Secrets of the malaria parasite
Researchers from the Department of Biomedicine describe the atomic details responsible for the short length of actin filaments in the malaria parasite.
Malaria is a parasitic infection caused by Plasmodium spp., obligate intracellular parasites with a wide distribution in subtropical and tropical areas. In 2017, the World Health Organization reported approximately half a million deaths resulting from nearly 219 million malaria cases registered worldwide. The life cycle of the parasite involves several stages that go through different morphological states and infect different cell types in the mosquito and vertebrate host. Successive rounds of invasion, replication, and egress from red blood cells cause the symptoms in the acute infection of the human host.

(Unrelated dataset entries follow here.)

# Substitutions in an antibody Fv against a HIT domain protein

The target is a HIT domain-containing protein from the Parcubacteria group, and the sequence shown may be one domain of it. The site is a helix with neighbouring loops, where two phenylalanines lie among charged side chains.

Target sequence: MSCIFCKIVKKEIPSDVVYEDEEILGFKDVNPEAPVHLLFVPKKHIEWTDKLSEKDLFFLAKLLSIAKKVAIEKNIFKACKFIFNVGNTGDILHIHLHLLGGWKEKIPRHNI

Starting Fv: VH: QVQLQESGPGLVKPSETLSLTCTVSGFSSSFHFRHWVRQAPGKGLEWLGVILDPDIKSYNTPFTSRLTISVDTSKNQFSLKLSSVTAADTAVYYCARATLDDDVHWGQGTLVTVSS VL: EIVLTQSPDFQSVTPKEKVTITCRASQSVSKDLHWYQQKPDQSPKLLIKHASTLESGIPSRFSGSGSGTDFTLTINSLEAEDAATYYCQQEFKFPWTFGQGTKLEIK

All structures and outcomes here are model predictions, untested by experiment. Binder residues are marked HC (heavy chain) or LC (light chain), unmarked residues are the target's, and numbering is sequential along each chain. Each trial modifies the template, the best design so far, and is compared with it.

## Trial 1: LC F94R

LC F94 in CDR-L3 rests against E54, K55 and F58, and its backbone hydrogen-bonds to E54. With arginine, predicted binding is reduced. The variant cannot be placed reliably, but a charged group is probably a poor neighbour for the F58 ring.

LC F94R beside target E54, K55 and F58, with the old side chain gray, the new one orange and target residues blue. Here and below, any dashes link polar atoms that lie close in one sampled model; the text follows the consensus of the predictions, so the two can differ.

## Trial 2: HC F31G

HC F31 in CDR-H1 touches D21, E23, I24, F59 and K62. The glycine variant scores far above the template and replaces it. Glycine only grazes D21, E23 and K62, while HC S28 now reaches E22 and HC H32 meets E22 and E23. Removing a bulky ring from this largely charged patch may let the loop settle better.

All these processes depend on filamentous actin. Actin is a highly conserved protein in eukaryotic cells. Its ability to polymerize is essential for central processes in the cell, including cell division, transport, motility, and structural functions.
In Plasmodium spp., there are two actin isoforms, which are among the most divergent actins in eukaryotes and differ from each other more than actin isoforms in any other species. Both parasite actin isoforms form filaments in vitro. However, their length distributions are different.
Based on high-resolution crystallography, electron microscopy, and biochemical assays, we propose a model for P. falciparum actin I polymerization, ATP hydrolysis and phosphate release, and fragmentation of parasite microfilaments. Magnesium binding causes a slight flattening of the actin monomer, favoring polymerization and ATP hydrolysis. Potassium binds to the active site together with magnesium during hydrolysis. Subsequent phosphate release results again in a more twisted conformation of the monomer. The conformation of a loop, which we named the A-loop, is linked to phosphate release and the stability of filaments. The interactions of Asp180 in the A-loop with either Lys270 (plug) or His74 (H-loop) promote a ping-pong movement of the A-loop, which acts as a switch between stable and unstable filament conformations.
This novel fragmentation model explains the until-now enigmatic short length of the parasite actin filaments. Understanding the molecular differences between the malaria parasite and human actins may pave the way towards development of novel drugs targeting the parasite actomyosin motor.